• _What you should do_
For the records below, give the number of lines where the string "family" occurs. Include nothing else.
┄┄┄┄┄┄┄┄┄┄┄┄┄┄┄┄┄┄┄┄
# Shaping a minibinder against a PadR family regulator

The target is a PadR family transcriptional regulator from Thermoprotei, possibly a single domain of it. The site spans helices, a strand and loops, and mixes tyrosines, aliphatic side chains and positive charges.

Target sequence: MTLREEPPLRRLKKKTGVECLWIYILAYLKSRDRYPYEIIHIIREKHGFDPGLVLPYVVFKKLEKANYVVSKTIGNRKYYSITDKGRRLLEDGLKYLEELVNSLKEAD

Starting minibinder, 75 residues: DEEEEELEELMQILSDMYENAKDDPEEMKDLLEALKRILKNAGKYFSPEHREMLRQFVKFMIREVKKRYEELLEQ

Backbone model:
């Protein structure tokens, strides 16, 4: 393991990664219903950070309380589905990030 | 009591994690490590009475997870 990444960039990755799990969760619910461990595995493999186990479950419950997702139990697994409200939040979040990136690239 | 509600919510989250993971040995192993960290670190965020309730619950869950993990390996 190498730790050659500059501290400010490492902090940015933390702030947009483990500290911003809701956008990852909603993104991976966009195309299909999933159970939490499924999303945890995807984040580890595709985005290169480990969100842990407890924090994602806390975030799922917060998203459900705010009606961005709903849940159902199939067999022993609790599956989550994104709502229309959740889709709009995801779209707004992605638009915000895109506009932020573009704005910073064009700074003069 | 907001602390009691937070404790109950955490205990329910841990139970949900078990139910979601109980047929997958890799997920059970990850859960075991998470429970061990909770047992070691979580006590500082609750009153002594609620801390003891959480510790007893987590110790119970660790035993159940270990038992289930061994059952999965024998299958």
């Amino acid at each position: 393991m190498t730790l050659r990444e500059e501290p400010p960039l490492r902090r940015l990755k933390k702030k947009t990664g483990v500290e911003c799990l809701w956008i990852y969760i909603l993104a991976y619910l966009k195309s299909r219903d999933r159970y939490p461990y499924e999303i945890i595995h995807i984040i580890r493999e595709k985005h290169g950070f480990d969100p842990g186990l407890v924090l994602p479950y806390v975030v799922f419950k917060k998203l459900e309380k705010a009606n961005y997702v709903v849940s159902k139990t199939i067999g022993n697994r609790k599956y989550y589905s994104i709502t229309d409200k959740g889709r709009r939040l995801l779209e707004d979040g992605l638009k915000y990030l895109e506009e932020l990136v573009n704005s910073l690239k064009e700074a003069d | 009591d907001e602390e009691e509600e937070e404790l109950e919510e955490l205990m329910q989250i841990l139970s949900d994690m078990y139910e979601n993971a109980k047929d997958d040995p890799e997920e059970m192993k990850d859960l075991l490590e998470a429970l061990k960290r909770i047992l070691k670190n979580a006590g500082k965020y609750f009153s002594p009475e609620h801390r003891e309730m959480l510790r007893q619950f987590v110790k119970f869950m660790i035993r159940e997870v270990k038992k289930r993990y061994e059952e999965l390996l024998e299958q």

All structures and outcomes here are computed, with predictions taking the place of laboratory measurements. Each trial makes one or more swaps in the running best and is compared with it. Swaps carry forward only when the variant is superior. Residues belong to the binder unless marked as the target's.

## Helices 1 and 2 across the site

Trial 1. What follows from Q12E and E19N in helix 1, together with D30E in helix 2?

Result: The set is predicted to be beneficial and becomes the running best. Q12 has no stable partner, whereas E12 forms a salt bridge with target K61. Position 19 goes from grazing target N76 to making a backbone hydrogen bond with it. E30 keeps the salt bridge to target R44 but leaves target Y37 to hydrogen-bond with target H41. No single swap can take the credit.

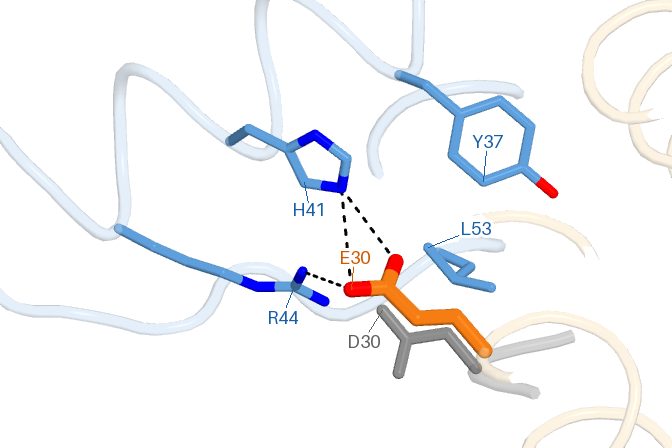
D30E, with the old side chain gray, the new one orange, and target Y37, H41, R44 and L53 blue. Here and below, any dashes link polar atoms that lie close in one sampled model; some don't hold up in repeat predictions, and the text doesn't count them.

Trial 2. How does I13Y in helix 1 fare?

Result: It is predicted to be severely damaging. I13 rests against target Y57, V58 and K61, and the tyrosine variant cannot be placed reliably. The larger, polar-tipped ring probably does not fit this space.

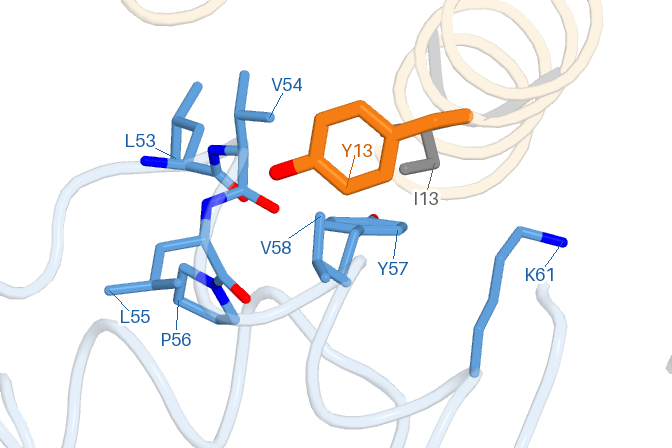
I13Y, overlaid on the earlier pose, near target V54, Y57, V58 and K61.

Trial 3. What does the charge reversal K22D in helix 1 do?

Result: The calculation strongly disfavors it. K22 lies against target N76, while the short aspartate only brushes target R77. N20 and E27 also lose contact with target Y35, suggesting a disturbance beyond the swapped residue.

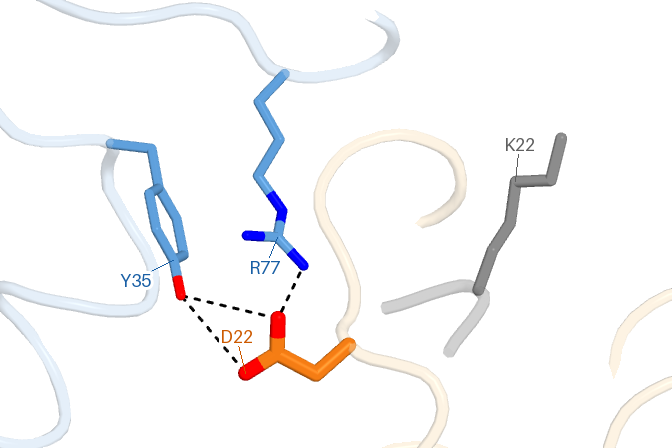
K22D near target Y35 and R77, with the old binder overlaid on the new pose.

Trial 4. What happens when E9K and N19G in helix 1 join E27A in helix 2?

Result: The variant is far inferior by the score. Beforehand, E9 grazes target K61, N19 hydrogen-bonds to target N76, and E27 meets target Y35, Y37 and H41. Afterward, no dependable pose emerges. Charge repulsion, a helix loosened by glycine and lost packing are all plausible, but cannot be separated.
┄┄┄┄┄┄┄┄┄┄┄┄┄┄┄┄┄┄┄┄
• _Your solution_
2